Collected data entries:

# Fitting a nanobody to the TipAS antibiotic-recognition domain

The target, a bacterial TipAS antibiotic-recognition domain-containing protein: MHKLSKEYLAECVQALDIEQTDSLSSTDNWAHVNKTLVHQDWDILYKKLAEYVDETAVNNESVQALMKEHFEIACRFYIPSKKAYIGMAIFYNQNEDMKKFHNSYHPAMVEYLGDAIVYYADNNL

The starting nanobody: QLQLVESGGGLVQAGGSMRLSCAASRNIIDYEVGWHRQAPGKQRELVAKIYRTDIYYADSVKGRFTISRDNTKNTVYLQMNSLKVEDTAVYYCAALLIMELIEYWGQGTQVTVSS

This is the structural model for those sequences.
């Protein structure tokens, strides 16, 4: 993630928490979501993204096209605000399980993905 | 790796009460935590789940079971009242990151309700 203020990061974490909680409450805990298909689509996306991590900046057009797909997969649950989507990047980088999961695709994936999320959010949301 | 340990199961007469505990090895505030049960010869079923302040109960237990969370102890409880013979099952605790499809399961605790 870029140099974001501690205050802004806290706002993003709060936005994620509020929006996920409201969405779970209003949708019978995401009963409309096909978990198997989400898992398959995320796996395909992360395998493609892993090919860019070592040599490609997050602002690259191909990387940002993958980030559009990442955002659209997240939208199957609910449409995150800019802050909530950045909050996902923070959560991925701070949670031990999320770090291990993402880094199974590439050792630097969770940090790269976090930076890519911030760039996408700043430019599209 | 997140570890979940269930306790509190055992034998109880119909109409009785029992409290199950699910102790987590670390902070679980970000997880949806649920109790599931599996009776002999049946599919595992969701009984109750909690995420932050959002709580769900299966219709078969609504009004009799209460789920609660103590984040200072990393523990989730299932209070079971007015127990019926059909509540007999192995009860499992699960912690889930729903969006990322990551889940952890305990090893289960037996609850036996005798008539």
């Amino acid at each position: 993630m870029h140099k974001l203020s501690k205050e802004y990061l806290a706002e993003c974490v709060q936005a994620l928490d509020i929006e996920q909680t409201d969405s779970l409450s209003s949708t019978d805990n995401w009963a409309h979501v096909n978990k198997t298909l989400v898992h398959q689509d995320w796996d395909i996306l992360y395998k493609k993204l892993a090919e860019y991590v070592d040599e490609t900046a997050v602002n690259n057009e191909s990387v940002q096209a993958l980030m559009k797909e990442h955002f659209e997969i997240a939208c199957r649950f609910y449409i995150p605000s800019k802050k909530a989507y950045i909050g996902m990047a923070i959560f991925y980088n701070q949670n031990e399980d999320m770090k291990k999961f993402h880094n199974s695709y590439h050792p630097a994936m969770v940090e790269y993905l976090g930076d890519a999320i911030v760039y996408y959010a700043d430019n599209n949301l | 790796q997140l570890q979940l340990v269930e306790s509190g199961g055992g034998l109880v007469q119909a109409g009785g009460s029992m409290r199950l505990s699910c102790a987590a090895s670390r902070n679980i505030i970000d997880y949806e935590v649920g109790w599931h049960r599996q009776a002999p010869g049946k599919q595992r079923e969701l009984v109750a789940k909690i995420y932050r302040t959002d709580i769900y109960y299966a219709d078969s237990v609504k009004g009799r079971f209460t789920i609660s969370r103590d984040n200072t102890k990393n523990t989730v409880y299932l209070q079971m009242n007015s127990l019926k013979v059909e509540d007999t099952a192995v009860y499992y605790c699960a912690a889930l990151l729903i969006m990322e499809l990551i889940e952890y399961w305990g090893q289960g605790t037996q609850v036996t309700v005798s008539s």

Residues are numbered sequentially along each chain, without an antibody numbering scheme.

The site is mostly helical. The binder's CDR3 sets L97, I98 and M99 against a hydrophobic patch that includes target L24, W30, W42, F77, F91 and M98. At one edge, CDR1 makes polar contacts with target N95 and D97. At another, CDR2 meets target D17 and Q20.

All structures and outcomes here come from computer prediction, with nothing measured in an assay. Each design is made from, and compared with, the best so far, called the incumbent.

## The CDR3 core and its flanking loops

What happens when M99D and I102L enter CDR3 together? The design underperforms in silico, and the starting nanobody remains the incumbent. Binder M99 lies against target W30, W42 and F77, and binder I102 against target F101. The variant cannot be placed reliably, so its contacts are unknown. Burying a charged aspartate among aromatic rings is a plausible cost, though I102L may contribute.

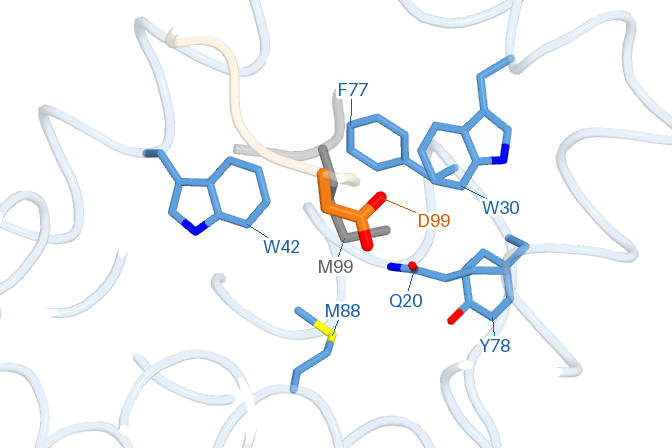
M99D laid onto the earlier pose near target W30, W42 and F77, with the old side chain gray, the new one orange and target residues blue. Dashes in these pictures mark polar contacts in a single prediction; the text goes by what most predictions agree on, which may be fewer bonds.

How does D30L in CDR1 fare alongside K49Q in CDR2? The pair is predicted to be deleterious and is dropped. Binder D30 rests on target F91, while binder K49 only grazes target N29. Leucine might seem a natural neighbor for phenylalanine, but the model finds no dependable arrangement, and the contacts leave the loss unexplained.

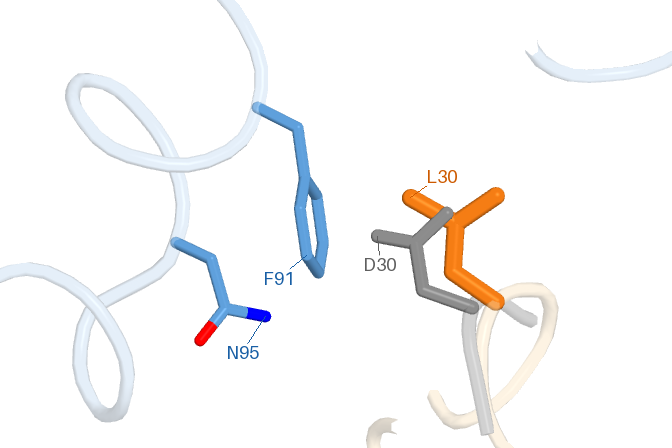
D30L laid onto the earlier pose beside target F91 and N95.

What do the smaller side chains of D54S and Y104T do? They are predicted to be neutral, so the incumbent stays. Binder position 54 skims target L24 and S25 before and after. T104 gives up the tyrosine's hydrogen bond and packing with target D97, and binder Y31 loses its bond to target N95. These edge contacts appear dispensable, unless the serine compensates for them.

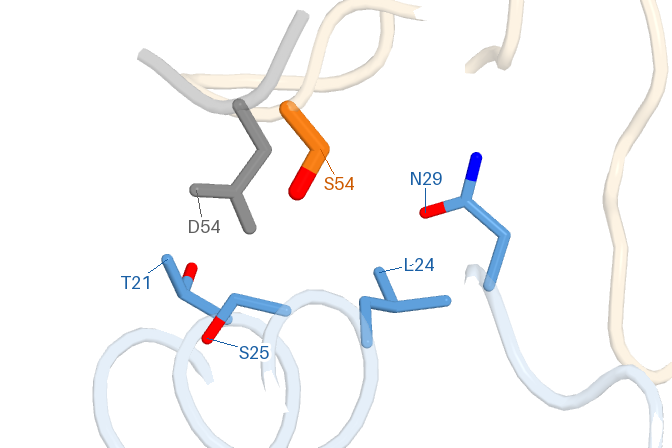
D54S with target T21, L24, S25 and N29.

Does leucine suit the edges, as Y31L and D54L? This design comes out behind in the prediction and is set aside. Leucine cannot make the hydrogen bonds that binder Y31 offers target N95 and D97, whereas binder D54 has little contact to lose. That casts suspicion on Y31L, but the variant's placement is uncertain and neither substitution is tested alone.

• [TASK TO CARRY OUT]: The required output is the entries from their opening line through the line holding "This is the", repeated exactly, with both end lines kept.

• [TASK RESPONSE]:
# Fitting a nanobody to the TipAS antibiotic-recognition domain

The target, a bacterial TipAS antibiotic-recognition domain-containing protein: MHKLSKEYLAECVQALDIEQTDSLSSTDNWAHVNKTLVHQDWDILYKKLAEYVDETAVNNESVQALMKEHFEIACRFYIPSKKAYIGMAIFYNQNEDMKKFHNSYHPAMVEYLGDAIVYYADNNL

The starting nanobody: QLQLVESGGGLVQAGGSMRLSCAASRNIIDYEVGWHRQAPGKQRELVAKIYRTDIYYADSVKGRFTISRDNTKNTVYLQMNSLKVEDTAVYYCAALLIMELIEYWGQGTQVTVSS

This is the structural model for those sequences.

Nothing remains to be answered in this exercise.